Through this new feature, grocery stores and supermarkets can limit the number of people who enter at a time while reducing crowds and waiting times for shoppers. Party sizes and reservation slots will vary depending on the retailer.
Leveraging the same mechanism as restaurant booking, it works in two ways:
1. Reserved shopping times: Just like reserving a table at a restaurant, you can reserve a time to enter a store.
2. Online waitlists: If you haven’t pre-reserved, instead of standing in a physical line to get into a store, simply enter a code on your phone to join an online waitlist. Then wait for the notification in a car or down the street away from any crowds.
This feature launched in San Francisco and Los Angeles on 31 March 2020, and is currently rolling out across the US. People can check their city through the groceries page in the OpenTable app or website.
Contagious Insight /
Adapt to avoid obsolescence / As with many businesses, the closure of restaurants for the foreseeable future has rendered OpenTable’s core service obsolete. Leveraging its own data, OpenTable found that since the end of March, the volume of seated diners at restaurants on the OpenTable network is -100% vs the previous year. However, the company has reacted quickly to how people’s needs and norms are changing through adapting and innovating on its core product.
OpenTable’s first response to the crisis was to encourage people to continue to support restaurants by opting for home delivery and to purchase restaurant gift cards to help with cashflow. While the early response helped support OpenTable’s restaurant partners, this new feature focuses on the needs of consumers.
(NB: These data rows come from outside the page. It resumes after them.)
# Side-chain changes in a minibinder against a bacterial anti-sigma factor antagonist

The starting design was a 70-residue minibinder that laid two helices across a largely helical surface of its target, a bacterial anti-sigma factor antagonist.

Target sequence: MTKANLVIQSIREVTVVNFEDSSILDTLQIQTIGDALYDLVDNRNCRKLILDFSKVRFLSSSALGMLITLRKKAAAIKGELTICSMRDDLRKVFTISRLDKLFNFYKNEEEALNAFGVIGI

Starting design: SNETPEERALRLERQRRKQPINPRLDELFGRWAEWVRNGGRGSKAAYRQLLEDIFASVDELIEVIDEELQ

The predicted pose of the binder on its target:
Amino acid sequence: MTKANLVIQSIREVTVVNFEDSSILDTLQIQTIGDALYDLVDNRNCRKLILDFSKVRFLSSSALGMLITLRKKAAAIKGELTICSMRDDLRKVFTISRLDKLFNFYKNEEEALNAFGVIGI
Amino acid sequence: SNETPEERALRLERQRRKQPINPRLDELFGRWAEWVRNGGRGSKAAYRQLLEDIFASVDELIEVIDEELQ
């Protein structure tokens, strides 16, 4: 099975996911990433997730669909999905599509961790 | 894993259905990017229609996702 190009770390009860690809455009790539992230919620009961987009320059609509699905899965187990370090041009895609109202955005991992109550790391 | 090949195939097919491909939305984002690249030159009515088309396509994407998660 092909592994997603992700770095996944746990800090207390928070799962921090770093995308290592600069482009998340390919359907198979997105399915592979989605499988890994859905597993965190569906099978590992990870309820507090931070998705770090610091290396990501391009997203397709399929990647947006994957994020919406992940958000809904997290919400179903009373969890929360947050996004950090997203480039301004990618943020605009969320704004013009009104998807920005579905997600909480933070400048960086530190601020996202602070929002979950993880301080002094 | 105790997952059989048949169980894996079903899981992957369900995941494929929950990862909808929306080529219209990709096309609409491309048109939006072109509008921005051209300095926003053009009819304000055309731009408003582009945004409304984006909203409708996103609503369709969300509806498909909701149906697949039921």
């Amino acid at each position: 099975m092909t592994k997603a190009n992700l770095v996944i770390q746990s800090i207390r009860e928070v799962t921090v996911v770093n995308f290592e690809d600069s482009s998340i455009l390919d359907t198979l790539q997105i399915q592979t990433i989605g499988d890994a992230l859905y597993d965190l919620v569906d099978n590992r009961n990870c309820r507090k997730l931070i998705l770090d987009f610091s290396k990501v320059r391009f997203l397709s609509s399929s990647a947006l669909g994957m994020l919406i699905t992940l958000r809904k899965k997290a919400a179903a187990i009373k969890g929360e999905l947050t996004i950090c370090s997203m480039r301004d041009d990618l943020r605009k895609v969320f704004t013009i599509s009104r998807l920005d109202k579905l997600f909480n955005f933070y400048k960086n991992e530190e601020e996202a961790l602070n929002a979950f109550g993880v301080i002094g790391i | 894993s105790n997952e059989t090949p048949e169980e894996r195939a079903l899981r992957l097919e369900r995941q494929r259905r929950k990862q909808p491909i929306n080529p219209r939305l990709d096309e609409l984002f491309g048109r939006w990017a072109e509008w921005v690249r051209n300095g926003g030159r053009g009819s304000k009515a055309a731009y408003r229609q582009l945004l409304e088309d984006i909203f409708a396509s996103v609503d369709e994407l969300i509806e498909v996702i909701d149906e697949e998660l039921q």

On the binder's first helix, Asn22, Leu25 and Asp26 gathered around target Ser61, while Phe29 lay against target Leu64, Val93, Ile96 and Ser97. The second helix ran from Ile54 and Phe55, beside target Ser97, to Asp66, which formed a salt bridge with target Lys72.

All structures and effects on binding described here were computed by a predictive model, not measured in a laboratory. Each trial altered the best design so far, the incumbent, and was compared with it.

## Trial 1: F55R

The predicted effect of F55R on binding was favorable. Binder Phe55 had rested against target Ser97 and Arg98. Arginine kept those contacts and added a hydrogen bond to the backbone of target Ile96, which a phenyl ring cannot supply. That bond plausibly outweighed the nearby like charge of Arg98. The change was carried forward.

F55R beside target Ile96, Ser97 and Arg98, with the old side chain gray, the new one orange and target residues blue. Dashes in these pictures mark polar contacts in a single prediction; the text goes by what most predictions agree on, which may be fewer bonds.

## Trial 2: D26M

According to OpenTable's chief technology officer, Joseph Essas, ‘We put a team of engineers together and built this in less than a week.’ This agile mentality will help the company continue to adapt as consumers needs evolve throughout the course of this pandemic.
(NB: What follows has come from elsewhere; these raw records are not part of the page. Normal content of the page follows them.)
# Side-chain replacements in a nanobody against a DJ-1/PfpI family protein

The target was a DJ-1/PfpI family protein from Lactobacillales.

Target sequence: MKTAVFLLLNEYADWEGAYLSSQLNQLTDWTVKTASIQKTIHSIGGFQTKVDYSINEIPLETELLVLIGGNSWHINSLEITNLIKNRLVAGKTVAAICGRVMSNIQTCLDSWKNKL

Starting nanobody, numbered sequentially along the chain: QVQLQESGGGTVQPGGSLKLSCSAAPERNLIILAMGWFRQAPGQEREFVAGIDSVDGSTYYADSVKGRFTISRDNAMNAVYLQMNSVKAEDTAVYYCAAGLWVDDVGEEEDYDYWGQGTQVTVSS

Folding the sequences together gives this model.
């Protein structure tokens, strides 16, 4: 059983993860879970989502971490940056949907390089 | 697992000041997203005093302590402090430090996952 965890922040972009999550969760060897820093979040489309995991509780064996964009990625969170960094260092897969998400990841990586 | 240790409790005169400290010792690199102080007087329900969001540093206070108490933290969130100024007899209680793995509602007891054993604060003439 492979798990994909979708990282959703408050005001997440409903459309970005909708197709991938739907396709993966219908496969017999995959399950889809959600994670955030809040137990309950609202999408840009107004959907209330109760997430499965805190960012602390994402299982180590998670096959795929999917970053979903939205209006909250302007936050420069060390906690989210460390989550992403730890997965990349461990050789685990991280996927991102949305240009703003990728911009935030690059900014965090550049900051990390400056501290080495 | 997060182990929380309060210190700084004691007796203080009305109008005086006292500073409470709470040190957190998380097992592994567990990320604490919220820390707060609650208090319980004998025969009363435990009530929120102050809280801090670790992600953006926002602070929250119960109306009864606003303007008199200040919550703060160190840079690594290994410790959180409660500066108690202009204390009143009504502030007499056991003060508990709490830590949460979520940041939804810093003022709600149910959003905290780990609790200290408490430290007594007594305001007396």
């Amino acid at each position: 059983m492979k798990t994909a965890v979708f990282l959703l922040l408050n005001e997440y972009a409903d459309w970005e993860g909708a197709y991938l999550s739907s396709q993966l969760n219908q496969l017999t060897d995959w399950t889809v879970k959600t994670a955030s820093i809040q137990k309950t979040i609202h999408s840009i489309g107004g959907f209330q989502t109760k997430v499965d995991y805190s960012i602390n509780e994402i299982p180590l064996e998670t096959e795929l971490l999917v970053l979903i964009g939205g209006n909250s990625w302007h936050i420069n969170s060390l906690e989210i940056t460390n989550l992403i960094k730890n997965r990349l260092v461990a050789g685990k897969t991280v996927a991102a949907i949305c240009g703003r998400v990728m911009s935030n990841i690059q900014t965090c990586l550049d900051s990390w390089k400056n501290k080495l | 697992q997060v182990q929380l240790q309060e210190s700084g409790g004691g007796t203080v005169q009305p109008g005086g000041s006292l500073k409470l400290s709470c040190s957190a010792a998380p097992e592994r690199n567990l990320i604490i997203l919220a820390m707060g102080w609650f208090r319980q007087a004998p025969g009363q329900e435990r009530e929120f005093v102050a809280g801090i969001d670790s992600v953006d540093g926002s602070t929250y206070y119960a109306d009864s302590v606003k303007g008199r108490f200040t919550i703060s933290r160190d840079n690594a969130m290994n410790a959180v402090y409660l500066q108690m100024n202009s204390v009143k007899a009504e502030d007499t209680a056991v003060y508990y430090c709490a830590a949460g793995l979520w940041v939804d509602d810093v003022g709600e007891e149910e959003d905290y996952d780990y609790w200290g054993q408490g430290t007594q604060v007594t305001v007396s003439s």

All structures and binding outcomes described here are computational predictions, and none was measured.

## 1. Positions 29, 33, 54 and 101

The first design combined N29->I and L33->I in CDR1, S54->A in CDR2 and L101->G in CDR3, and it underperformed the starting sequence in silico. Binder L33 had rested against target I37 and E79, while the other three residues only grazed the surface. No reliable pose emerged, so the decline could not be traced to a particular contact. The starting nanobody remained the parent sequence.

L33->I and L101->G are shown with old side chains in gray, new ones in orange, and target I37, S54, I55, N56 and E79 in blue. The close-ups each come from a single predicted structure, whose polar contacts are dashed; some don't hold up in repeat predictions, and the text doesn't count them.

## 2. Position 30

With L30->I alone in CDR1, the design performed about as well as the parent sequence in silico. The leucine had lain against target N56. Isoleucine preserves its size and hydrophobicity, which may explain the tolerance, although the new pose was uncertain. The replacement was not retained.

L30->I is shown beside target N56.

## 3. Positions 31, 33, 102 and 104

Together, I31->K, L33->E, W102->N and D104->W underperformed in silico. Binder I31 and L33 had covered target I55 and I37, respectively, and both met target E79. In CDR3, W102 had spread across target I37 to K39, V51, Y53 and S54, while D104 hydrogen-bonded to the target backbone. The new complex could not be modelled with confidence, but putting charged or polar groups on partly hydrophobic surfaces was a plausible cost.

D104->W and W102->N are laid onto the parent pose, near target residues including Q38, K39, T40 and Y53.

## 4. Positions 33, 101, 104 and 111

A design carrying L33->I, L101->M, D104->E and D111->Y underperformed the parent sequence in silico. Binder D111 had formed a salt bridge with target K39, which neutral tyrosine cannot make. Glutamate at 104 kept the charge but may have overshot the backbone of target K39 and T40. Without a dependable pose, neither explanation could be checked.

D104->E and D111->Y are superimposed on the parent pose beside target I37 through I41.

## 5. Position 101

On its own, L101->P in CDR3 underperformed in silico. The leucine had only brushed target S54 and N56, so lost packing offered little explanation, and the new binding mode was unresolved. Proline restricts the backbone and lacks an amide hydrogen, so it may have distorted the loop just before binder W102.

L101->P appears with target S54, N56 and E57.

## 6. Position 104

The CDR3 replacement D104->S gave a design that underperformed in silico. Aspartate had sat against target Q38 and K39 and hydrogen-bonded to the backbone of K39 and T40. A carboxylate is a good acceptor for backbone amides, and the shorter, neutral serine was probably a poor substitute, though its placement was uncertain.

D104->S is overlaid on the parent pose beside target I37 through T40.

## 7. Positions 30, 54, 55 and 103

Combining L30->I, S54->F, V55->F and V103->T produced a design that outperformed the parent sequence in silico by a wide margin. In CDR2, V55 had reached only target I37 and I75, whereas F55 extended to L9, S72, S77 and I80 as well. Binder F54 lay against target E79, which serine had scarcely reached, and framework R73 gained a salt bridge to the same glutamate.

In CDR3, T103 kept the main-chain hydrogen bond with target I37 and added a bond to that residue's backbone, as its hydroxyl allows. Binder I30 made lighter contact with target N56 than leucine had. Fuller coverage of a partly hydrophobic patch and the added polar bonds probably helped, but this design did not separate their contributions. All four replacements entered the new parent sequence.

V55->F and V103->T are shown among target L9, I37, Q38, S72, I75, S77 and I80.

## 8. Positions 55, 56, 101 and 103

Stay true to what you do / As companies look to remain relevant and useful at a time when our behaviours and priorities have shifted, they must remember to let their north star guide them. At Contagious, we talk about businesses’ organising principles helping guide their actions and decisions, which is particularly important at this turbulent time when brands may not only be accused of behaving in a way that is out of step with their core offering but could even risk being seen as profiteering.
Looking at this more positively, co-founder of Uncommon, Lucy Jameson, told us ‘Working out what you sell is urgent. And figuring out how to pivot your business around that is critical. The gyms who think they sell a space to work out are currently closed, the ones who realised they sell motivation and belonging are finding new audiences and revenue online, which may help them stay afloat.’
We also recently reported on Time Out’s latest Time In campaign, which embraces Jameson’s above philosophy and successfully flexes its core offering to maintain relevance during this time of social distancing.
Age appropriate? / While this new tool is helpful in managing crowd control in stores in a contactless way, its ability to support the most vulnerable may be limited. One of the key at-risk groups is people over the age of 70, who have so far been catered to predominantly through special shopping hours for seniors. While OpenTable’s initiative will be useful in overall store management, this platform is likely not the most appropriate for this age group in terms of accessibility given that, in the US, 80% of over 70s have not heard of OpenTable.